USD/JPY surpasses 133.50 as BOJ's summary of opinions supports the forecast for loose policy
The USD/JPY reached a new daily high of 133.70 due to the continuation of ultra-dovish policies. According to ING economists, the Fed will rely on context for rate cuts prior to the completion of 2023. The Fed's aggressive monetary policy has led to a fall in economic activity in the United States.

The USD/JPY pair has broken to the higher after oscillating around 133.50 during the Asian session. Expectations that the Bank of Japan (BOJ) will maintain its ultra-lax monetary policy have prompted volatility in the Japanese Yen.
Despite volatility in risk-sensitive assets, the USD Index has maintained a range-bound performance around 103.80. Tuesday's selling pressure on the S&P 500 was driven by weakness in technology firms. In addition, a fall in economic activity, as reported by the United States Census Bureau's Trade Balance statistics, brought uncertainty to US stocks.
In November, the US international rate deficit decreased by $15.5 billion to $83.3 billion, from $98.8 billion in October. The fall in the trade deficit is not due to a corresponding increase in exports, but rather to a decline in economic activity as a whole. The US economy has begun to feel the effects of the Federal Reserve's (Fed) decision to raise interest rates to manage inflation.
In the meantime, the decrease in US Durable Goods Orders and household consumption expenditure has begun to raise red signals about the Fed's hawkish monetary policy. ING economists believe that the recession will accelerate inflation's decline, allowing the Fed to decrease interest rates before the end of CY2023.

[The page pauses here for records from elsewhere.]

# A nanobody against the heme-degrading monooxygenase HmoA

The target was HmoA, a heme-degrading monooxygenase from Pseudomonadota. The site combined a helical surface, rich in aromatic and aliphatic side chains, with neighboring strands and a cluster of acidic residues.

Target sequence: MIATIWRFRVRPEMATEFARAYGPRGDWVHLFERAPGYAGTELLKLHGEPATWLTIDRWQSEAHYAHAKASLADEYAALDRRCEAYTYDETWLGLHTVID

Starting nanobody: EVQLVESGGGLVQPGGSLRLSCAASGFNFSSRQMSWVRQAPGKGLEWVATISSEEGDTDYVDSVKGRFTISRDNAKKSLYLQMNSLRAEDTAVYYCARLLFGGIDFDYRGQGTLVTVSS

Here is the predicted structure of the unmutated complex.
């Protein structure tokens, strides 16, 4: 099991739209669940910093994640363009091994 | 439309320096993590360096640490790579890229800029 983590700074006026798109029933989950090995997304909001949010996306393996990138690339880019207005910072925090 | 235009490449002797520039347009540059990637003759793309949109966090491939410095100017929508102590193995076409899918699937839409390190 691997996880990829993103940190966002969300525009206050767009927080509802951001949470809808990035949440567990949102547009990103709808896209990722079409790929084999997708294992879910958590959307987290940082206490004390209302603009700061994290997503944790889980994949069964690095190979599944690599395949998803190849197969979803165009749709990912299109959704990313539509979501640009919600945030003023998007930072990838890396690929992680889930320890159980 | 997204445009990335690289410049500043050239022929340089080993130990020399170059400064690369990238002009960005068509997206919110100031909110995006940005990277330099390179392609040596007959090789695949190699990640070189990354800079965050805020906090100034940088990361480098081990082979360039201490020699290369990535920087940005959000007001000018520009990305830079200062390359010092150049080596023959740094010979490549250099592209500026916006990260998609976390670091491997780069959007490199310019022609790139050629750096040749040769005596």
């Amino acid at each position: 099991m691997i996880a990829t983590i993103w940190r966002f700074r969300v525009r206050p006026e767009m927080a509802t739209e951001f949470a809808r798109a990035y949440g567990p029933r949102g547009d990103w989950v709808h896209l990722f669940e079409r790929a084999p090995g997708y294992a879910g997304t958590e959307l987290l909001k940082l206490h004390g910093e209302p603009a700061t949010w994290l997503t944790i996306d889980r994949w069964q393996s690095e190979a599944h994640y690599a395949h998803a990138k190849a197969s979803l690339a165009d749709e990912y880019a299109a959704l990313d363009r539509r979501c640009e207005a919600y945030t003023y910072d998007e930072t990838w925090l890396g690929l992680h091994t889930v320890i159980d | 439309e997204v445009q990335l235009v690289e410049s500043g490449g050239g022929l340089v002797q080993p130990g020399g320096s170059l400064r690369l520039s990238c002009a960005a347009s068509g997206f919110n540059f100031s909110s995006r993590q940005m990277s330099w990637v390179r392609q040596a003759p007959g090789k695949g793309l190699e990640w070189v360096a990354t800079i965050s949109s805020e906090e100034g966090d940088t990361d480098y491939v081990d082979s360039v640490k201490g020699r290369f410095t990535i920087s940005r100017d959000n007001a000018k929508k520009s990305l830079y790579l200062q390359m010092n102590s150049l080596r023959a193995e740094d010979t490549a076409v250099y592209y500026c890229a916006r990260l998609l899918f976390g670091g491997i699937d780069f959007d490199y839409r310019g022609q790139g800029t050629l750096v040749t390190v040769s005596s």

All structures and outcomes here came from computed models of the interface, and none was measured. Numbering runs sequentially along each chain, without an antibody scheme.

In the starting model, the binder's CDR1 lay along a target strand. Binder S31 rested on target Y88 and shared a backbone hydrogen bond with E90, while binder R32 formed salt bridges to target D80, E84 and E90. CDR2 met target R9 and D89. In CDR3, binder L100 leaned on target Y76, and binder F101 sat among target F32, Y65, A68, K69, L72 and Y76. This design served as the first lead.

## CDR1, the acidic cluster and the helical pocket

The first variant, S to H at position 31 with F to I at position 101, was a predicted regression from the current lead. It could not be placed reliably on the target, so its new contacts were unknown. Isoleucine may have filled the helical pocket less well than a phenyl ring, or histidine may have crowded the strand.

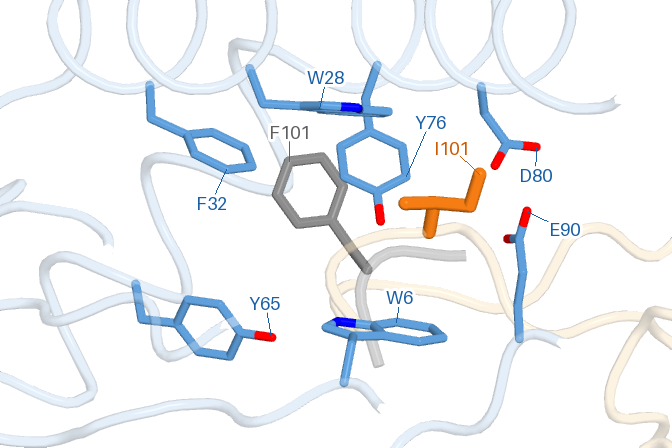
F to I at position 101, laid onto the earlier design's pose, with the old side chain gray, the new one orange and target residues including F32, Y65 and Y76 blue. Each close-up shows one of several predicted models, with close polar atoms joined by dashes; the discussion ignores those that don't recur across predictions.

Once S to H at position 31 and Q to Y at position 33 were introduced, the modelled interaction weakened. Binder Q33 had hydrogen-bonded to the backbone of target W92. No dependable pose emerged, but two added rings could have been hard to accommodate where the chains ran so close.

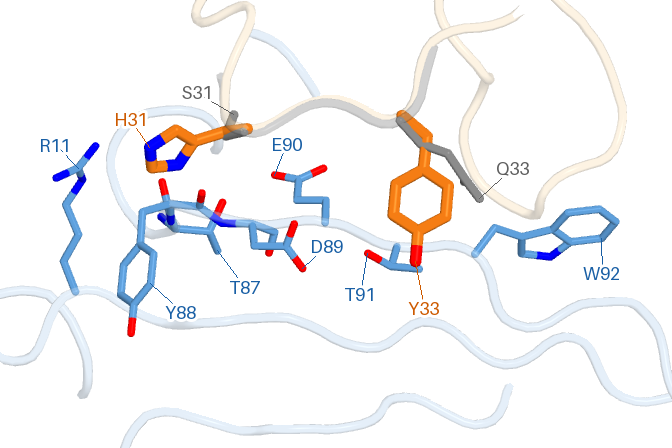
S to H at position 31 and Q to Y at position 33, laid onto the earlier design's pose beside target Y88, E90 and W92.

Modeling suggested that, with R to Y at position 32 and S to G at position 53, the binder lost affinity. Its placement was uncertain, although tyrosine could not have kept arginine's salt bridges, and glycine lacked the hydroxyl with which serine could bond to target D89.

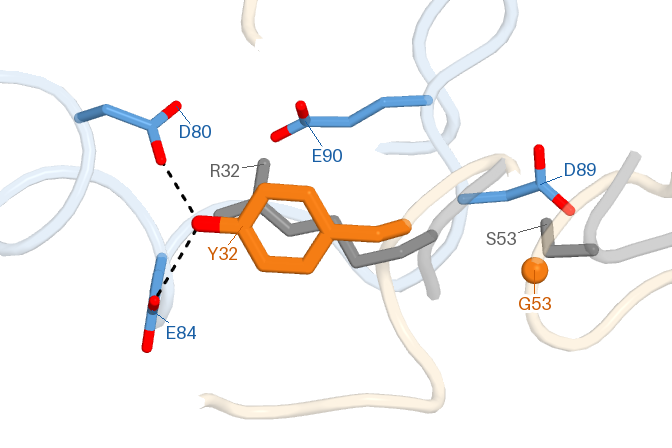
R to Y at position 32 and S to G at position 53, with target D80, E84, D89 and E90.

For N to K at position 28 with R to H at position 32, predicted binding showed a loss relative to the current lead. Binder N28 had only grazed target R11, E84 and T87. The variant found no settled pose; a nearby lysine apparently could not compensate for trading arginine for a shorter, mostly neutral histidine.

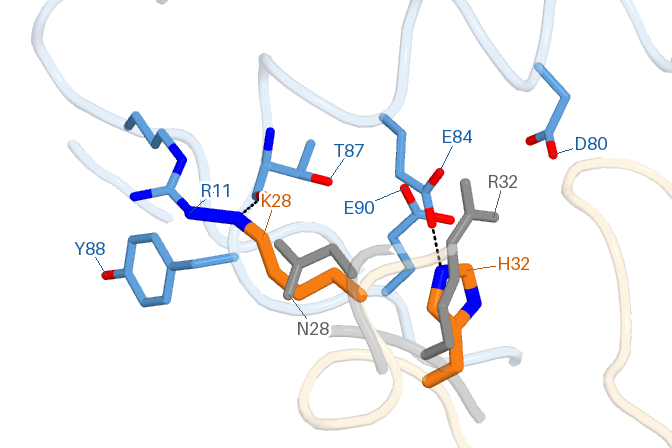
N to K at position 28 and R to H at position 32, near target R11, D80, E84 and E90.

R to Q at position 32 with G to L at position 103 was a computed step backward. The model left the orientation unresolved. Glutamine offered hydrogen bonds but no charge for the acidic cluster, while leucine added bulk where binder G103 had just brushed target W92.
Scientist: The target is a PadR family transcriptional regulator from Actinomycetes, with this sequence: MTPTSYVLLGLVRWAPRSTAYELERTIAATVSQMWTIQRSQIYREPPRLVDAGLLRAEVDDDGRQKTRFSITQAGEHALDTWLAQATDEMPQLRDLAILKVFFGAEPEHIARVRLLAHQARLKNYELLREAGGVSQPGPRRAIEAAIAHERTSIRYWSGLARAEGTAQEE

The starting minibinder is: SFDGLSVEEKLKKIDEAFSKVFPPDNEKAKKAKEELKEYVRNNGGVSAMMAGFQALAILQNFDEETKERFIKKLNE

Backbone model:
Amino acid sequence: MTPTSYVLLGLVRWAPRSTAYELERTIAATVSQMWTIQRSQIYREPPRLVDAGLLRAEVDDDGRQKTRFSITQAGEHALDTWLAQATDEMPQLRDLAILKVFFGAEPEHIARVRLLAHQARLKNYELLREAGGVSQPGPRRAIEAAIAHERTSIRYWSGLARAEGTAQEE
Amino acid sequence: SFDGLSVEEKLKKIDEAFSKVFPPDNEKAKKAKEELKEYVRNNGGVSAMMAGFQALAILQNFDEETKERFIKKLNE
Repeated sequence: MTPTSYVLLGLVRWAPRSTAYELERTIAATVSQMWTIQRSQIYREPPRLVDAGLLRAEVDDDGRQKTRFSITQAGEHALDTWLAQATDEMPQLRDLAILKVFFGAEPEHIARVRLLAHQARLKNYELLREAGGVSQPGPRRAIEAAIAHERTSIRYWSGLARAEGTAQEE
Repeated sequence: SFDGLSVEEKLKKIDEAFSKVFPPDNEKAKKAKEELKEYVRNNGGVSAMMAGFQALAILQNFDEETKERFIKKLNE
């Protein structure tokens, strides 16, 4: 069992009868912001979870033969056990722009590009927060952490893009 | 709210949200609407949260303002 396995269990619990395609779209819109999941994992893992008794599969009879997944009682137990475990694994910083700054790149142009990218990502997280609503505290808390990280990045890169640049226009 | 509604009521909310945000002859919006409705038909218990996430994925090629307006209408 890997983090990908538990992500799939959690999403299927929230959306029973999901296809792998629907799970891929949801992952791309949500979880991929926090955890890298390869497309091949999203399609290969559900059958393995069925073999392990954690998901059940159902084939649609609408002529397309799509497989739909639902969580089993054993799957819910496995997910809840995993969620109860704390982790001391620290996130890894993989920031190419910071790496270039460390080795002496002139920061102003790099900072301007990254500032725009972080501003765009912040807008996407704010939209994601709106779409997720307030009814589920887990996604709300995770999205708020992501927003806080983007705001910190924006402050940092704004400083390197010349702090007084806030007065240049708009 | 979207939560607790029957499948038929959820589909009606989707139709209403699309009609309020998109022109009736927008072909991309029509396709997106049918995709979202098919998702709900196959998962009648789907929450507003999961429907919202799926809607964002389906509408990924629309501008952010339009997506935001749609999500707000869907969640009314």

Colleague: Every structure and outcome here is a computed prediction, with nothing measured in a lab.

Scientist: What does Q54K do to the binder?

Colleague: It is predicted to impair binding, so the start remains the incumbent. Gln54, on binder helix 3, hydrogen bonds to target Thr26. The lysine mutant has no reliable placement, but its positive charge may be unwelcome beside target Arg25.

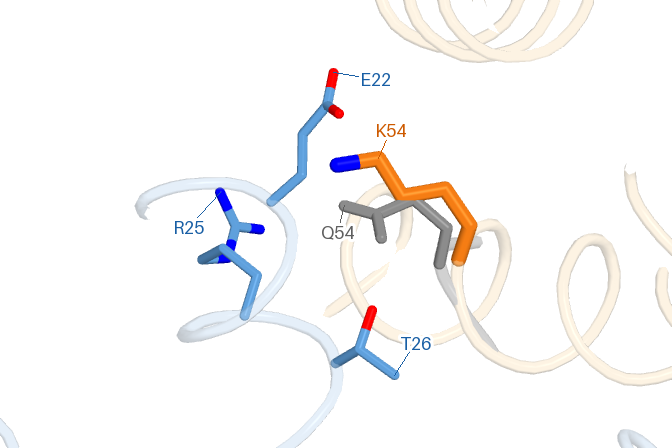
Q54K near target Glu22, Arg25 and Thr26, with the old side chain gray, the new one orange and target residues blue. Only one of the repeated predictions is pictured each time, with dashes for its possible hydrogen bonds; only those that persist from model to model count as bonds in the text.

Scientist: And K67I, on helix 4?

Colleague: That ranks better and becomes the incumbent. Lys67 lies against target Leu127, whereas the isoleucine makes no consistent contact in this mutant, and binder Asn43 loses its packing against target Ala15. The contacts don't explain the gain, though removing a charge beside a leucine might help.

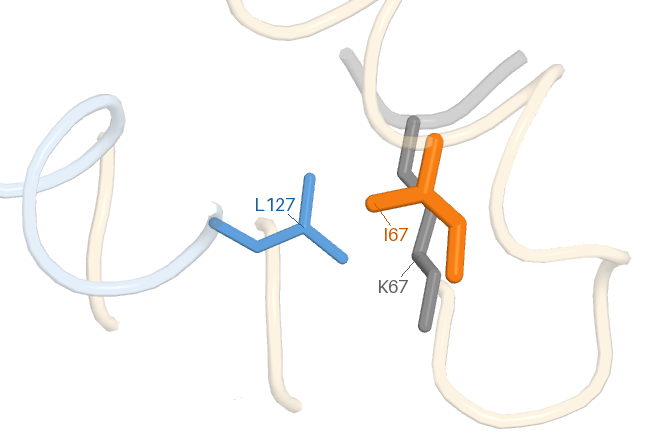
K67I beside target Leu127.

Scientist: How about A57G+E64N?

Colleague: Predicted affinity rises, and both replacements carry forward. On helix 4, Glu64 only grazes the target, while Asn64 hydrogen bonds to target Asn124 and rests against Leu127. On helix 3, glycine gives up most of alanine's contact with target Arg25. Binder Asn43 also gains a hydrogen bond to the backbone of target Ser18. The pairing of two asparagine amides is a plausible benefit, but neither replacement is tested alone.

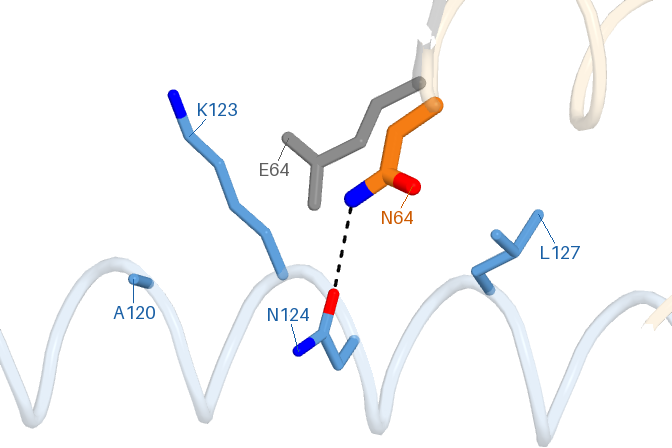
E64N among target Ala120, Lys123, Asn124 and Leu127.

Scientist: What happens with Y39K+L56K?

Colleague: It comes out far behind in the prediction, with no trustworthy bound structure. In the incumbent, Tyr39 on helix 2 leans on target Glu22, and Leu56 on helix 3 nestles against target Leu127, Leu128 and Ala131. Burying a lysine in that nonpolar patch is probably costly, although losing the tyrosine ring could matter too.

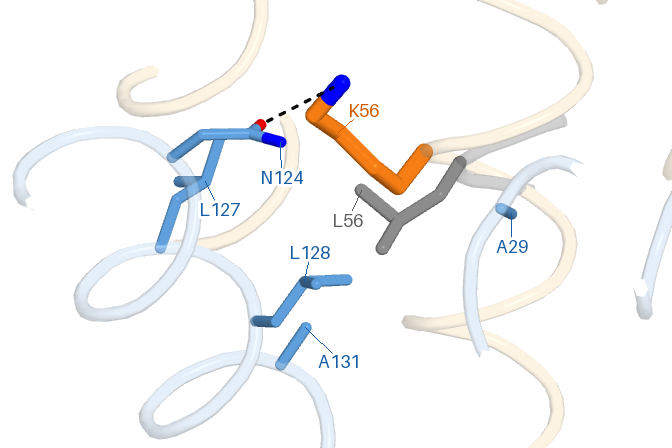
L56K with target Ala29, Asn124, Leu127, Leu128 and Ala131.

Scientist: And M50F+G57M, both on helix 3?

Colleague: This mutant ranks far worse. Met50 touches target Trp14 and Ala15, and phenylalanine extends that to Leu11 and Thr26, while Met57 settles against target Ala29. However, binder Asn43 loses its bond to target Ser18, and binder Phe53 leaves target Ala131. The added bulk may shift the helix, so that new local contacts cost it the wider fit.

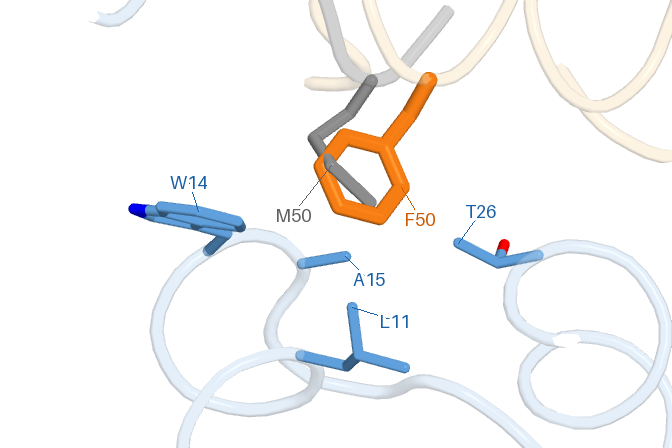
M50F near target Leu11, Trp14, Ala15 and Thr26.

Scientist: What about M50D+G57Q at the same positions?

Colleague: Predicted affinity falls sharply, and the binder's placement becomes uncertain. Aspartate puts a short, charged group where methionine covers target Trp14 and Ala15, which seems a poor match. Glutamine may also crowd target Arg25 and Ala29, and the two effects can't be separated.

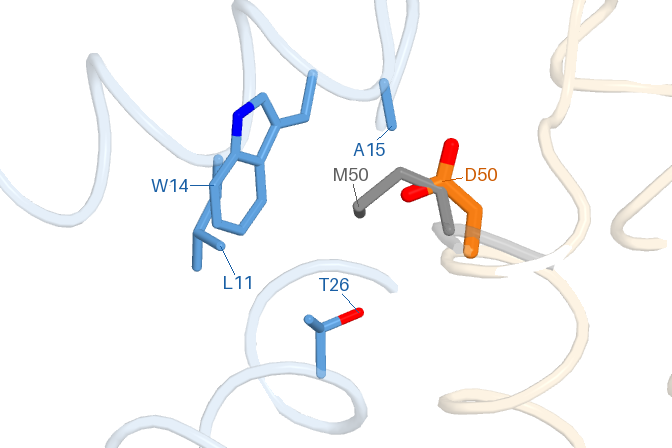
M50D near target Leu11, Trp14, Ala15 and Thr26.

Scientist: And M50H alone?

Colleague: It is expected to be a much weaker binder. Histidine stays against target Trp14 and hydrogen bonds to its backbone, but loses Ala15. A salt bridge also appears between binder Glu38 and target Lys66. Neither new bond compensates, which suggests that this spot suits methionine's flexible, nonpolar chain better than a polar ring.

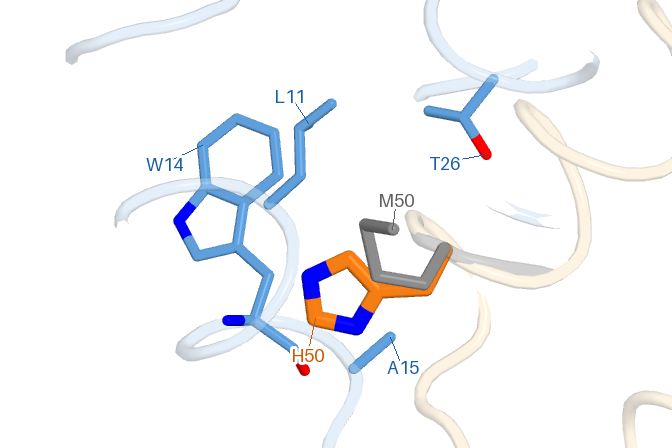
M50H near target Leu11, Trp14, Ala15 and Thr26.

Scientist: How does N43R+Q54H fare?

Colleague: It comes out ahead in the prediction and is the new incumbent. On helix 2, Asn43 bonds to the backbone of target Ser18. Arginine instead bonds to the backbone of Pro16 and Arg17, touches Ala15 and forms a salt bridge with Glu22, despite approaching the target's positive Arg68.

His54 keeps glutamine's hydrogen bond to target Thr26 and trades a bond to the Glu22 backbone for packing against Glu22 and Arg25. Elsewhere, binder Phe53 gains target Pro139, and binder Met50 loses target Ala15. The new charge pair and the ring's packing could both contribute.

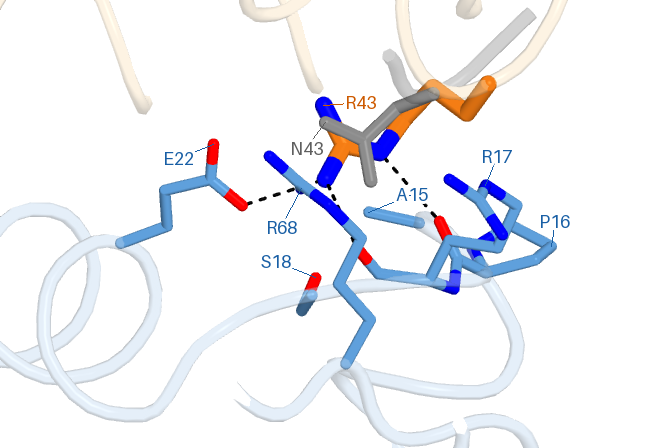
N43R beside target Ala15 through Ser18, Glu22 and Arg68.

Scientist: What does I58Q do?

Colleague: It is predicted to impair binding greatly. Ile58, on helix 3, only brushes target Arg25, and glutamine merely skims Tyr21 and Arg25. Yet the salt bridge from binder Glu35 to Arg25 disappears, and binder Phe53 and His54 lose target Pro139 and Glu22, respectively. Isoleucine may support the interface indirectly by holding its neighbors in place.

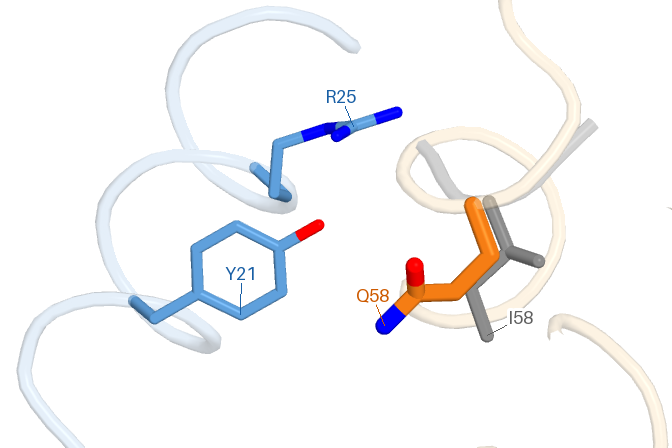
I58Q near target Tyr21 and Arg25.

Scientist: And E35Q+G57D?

On the Japan front, Reuters disseminated the Bank of Japan (BOJ) Summary of Opinions for the most recent monetary policy meeting, which emphasized that the central bank must maintain its easy monetary policy because Japan is in a crucial phase for achieving its price target. In addition, the economy is exhibiting symptoms of wage increases, which is a positive economic cycle, but it is reasonable to keep an easy monetary policy for the time being.